• _Data entries_
######

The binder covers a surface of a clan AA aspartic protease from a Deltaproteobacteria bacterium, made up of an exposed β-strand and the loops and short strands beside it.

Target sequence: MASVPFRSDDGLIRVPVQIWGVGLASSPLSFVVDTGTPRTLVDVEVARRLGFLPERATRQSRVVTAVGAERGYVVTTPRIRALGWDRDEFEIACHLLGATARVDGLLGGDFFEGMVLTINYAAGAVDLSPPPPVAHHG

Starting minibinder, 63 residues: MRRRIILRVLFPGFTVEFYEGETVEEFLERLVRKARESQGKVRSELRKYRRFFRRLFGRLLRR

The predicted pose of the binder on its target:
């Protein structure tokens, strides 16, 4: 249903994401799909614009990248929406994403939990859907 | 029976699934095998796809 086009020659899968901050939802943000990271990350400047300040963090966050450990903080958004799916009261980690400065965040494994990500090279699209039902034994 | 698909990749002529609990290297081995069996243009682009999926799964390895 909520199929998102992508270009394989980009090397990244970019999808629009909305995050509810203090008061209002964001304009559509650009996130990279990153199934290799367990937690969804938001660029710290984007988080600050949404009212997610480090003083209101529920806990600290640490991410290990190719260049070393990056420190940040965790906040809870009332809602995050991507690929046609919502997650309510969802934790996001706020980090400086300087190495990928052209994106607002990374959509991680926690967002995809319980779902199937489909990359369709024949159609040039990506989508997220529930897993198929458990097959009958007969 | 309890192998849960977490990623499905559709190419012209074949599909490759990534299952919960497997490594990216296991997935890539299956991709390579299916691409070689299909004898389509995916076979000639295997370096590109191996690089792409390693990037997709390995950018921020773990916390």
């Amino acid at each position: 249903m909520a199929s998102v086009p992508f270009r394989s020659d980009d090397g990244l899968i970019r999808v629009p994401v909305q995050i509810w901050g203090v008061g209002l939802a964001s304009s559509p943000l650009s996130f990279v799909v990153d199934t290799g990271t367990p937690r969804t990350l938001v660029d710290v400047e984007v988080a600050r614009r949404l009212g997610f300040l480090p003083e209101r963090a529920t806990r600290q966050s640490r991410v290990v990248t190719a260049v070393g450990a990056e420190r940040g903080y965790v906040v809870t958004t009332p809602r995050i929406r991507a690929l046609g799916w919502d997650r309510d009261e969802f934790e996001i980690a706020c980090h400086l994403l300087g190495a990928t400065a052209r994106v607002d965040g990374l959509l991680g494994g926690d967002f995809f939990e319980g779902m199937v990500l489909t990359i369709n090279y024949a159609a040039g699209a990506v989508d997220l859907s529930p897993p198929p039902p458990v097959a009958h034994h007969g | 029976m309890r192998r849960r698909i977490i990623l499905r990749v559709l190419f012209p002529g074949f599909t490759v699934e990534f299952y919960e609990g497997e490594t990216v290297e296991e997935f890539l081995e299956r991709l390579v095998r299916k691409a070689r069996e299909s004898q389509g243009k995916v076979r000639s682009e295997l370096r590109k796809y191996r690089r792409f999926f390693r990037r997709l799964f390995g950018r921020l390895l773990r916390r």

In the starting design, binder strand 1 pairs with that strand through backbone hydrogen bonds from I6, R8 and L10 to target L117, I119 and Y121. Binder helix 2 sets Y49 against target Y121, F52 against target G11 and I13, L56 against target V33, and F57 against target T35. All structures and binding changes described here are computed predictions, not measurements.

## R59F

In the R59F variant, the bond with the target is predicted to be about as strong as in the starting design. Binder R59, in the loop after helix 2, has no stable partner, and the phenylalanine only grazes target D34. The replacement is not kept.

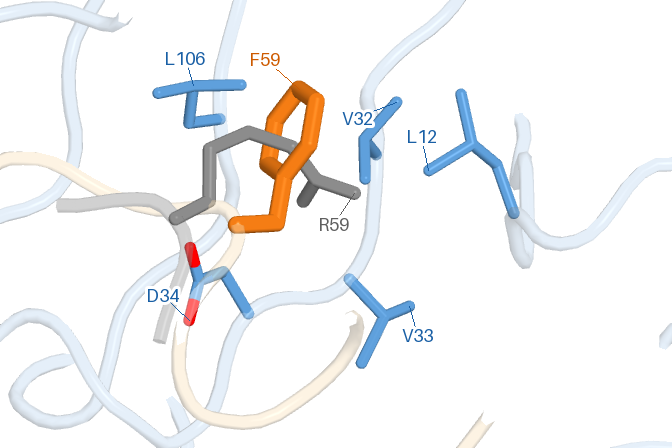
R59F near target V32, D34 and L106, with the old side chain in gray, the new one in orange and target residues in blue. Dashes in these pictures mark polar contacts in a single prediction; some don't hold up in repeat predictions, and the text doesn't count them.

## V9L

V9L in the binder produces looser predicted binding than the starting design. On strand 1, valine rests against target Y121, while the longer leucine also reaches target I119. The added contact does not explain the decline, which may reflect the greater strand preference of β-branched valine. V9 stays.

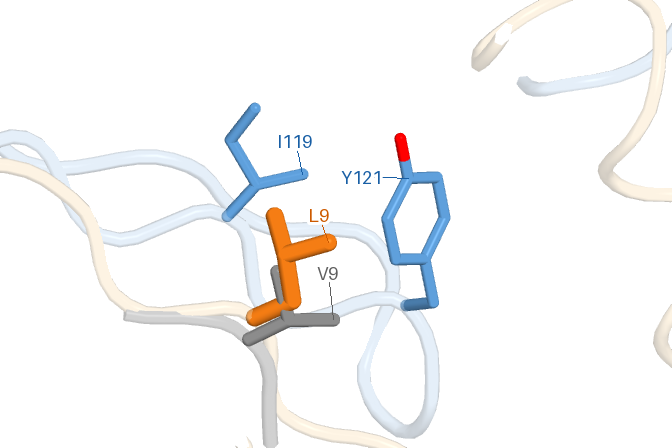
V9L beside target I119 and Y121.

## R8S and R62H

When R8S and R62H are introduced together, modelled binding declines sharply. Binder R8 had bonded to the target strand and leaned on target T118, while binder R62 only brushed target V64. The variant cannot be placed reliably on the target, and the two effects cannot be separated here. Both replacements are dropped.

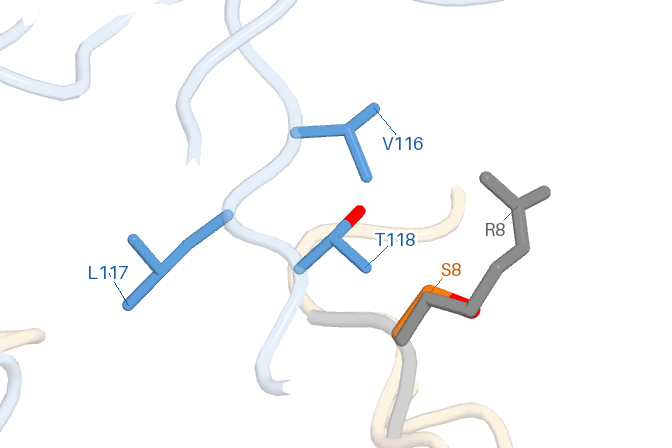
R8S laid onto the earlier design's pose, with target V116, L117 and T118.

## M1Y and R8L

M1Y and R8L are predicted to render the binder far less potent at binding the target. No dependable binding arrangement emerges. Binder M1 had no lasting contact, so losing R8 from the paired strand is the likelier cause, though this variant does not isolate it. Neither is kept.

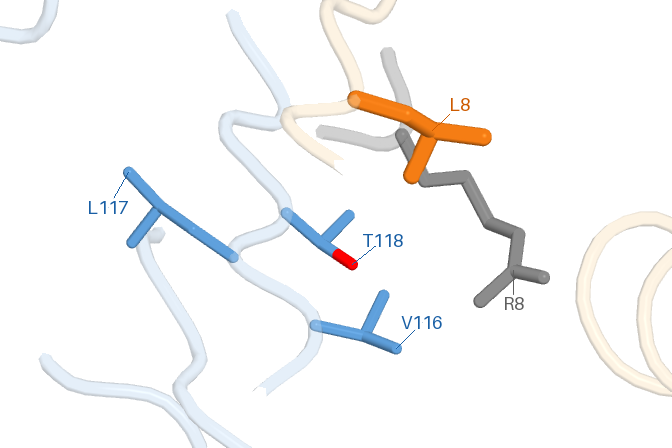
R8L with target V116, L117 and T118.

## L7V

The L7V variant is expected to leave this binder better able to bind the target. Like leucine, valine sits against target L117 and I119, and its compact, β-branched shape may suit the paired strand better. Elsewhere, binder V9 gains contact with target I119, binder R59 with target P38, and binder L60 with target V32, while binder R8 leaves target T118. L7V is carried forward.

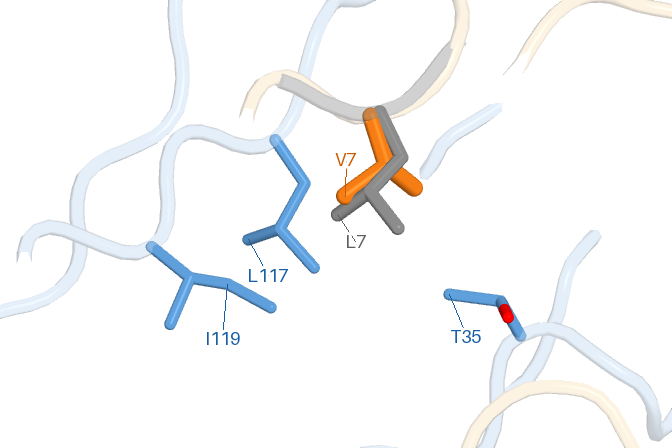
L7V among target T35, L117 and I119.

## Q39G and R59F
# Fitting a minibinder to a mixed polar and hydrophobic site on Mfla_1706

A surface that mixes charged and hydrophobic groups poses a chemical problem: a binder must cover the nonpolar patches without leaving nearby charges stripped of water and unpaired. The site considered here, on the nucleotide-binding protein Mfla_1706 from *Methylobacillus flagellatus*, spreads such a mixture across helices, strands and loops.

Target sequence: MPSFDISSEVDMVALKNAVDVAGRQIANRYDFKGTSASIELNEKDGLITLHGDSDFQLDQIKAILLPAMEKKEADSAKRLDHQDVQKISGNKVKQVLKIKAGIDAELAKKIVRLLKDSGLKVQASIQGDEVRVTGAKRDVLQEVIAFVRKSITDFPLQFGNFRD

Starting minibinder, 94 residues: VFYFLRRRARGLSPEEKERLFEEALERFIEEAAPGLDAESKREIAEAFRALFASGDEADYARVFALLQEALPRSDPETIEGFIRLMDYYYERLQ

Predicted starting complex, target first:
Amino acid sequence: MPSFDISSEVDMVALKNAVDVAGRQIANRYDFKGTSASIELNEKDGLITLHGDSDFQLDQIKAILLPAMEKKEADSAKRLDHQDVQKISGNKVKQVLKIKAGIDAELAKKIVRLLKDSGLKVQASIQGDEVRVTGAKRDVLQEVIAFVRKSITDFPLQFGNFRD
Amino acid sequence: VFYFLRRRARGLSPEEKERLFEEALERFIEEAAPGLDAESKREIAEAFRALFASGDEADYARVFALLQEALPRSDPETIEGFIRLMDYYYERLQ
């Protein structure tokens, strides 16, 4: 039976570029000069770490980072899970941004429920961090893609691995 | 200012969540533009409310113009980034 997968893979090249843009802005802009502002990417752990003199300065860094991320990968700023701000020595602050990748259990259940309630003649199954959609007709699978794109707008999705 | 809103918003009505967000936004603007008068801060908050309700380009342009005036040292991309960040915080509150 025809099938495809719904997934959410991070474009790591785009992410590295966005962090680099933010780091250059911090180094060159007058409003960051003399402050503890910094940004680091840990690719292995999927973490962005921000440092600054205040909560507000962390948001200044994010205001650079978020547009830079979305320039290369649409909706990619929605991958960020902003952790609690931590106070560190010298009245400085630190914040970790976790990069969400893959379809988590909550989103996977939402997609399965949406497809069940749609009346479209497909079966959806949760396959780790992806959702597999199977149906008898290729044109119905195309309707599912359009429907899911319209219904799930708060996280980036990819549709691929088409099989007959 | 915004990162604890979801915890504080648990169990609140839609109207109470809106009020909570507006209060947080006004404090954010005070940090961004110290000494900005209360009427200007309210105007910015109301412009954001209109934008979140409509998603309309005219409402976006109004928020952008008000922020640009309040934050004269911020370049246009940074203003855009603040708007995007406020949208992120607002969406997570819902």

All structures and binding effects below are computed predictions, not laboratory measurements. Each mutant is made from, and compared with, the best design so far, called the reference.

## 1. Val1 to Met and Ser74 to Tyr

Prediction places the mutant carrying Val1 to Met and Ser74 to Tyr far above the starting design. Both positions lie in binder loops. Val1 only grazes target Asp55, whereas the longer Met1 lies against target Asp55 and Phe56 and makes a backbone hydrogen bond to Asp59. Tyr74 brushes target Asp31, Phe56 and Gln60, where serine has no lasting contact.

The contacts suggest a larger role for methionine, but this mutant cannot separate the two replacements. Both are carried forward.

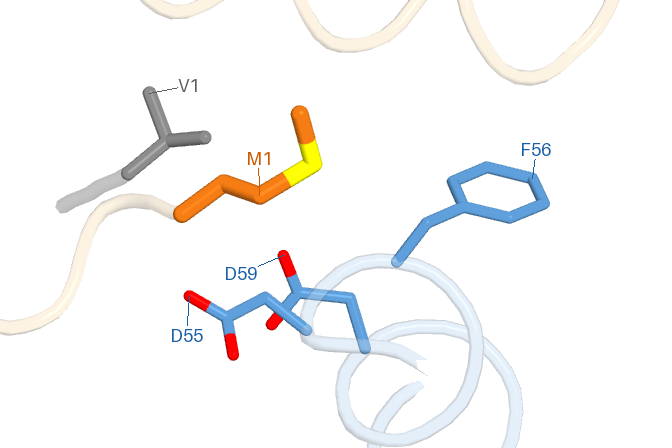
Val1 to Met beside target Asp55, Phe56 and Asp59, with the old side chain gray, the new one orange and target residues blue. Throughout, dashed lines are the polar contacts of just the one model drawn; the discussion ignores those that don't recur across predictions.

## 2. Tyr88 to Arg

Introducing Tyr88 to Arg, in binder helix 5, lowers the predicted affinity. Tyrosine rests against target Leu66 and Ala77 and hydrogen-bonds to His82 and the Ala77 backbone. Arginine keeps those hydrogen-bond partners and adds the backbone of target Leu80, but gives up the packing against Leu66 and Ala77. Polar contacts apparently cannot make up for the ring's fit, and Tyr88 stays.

######

• _Prompt_
Scan the lines above for "VFYFLRRRARGLSPEEKERLFEEALERFIEEAAPGLDAESKREIAEAFRALFASGDEADYARVFALLQEALPRSDPETIEGFIRLMDYYYERLQ", then copy every one that has it.

• _Answer for this exercise_
Starting minibinder, 94 residues: VFYFLRRRARGLSPEEKERLFEEALERFIEEAAPGLDAESKREIAEAFRALFASGDEADYARVFALLQEALPRSDPETIEGFIRLMDYYYERLQ
Amino acid sequence: VFYFLRRRARGLSPEEKERLFEEALERFIEEAAPGLDAESKREIAEAFRALFASGDEADYARVFALLQEALPRSDPETIEGFIRLMDYYYERLQ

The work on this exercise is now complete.